I'd like an exact copy of every line from the start of the entries below through the line containing "Interviewer: Its sequence", please.

[Items listed in a dataset]
....................

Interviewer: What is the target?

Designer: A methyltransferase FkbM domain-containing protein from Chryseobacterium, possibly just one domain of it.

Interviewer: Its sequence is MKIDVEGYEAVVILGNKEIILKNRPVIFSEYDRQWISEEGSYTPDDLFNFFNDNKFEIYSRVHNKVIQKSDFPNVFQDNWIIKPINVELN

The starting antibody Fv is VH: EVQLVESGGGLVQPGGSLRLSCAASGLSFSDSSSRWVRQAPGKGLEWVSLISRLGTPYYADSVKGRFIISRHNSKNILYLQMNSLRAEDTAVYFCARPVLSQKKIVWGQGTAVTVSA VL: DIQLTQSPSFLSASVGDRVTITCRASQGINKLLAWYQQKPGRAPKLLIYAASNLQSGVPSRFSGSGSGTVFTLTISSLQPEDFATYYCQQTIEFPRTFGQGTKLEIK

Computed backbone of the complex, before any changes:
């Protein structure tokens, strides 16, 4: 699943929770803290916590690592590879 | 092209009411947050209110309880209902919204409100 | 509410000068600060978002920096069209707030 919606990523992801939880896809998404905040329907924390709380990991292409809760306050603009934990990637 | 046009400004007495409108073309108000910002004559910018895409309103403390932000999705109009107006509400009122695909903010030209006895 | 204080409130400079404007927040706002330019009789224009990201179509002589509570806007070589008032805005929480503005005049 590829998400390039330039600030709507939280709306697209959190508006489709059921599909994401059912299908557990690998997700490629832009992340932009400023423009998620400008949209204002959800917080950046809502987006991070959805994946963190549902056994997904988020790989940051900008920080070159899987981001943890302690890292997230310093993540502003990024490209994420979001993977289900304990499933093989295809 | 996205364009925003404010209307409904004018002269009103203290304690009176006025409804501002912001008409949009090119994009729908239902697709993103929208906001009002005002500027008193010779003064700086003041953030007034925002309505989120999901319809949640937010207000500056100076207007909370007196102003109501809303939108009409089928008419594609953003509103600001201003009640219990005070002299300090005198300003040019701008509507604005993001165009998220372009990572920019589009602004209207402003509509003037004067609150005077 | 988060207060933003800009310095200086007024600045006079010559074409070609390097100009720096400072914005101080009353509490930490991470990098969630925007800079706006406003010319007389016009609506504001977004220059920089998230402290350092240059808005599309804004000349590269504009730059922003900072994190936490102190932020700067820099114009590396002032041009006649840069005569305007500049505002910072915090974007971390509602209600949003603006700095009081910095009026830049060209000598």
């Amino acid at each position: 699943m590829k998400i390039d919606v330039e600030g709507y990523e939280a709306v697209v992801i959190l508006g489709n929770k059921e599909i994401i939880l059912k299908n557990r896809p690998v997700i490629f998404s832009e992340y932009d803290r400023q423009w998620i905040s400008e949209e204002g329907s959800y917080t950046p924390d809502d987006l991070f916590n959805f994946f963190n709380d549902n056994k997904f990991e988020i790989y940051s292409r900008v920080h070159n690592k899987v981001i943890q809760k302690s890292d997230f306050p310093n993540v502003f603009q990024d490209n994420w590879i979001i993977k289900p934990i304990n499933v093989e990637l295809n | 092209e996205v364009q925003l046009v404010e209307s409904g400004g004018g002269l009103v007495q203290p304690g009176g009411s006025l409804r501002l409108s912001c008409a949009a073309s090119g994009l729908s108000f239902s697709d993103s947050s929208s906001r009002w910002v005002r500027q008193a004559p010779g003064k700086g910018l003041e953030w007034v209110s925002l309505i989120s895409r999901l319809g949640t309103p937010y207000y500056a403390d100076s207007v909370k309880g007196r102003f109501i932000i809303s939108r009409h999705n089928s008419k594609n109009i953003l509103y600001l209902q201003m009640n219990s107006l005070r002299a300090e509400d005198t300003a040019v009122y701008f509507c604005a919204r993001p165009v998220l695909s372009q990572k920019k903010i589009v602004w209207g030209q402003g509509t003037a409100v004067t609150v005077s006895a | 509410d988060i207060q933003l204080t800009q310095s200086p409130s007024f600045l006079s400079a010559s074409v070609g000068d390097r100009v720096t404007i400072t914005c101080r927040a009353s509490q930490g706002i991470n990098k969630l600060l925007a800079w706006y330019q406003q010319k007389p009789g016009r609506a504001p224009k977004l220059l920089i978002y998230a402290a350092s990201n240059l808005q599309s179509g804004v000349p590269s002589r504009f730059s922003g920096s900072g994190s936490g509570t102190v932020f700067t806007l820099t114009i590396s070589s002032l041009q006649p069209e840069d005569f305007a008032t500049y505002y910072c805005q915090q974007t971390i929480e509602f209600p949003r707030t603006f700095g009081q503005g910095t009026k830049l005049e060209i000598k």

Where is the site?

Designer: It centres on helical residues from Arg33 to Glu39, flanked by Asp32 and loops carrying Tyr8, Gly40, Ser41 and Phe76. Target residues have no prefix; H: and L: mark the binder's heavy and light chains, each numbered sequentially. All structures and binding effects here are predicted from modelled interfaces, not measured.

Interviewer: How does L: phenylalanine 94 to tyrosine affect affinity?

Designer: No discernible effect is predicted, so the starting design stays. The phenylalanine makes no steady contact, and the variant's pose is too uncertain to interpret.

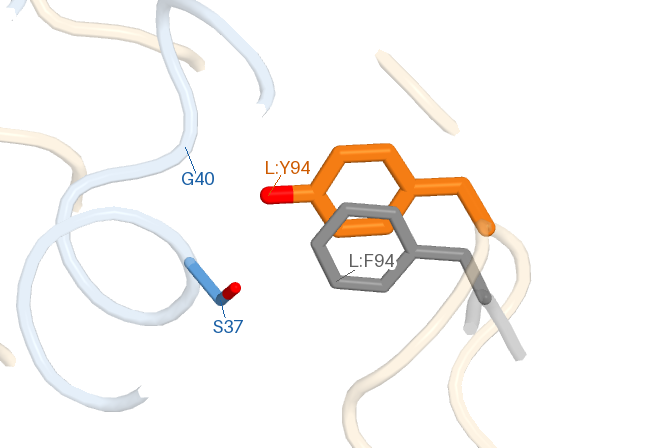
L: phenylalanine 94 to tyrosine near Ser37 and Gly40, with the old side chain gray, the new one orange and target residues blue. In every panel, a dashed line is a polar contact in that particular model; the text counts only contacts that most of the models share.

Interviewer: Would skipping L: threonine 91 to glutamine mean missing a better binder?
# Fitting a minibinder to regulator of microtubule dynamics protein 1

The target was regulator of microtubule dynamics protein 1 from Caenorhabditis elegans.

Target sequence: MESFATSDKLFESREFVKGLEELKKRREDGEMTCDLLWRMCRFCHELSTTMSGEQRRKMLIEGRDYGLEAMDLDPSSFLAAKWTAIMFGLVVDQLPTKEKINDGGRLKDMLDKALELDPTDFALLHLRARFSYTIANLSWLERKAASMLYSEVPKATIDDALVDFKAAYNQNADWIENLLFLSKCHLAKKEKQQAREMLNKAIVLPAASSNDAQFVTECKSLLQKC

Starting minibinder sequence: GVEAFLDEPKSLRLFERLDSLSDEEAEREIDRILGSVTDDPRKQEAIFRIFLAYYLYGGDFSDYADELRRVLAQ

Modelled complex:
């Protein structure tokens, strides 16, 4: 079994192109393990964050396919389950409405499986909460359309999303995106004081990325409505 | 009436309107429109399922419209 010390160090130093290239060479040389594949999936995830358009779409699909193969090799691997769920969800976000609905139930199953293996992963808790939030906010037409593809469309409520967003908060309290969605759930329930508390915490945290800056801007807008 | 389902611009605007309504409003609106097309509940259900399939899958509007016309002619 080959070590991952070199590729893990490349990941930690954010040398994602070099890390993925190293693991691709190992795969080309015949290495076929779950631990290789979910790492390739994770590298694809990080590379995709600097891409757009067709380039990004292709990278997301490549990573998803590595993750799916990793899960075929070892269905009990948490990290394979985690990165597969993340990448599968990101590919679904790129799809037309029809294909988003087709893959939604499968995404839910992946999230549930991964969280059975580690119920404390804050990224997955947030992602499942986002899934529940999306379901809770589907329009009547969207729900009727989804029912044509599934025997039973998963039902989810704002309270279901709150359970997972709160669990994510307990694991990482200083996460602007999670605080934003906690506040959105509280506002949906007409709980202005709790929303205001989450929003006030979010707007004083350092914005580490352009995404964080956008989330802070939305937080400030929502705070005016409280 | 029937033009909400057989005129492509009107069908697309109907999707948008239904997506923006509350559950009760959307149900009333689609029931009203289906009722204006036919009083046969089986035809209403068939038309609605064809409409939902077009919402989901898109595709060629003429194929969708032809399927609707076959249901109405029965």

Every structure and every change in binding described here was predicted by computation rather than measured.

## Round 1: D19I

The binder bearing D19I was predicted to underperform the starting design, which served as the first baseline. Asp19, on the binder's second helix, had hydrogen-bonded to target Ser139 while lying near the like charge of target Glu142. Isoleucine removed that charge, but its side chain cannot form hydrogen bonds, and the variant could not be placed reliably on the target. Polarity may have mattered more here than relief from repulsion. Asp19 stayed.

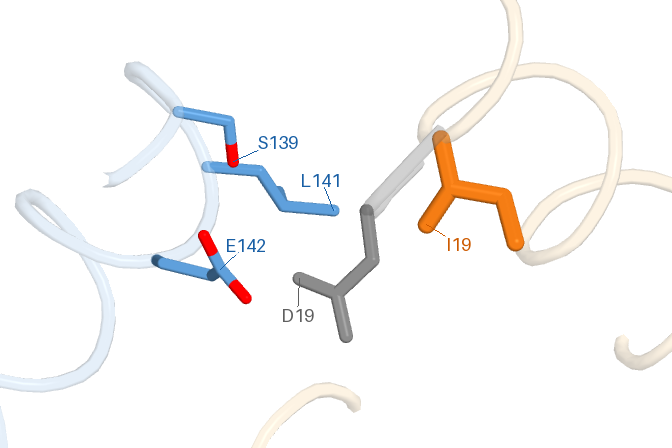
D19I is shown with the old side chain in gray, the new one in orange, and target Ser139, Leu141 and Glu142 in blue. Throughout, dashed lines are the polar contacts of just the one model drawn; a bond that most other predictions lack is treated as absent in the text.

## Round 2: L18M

....................

Written response
Interviewer: What is the target?

Designer: A methyltransferase FkbM domain-containing protein from Chryseobacterium, possibly just one domain of it.

Interviewer: Its sequence is MKIDVEGYEAVVILGNKEIILKNRPVIFSEYDRQWISEEGSYTPDDLFNFFNDNKFEIYSRVHNKVIQKSDFPNVFQDNWIIKPINVELN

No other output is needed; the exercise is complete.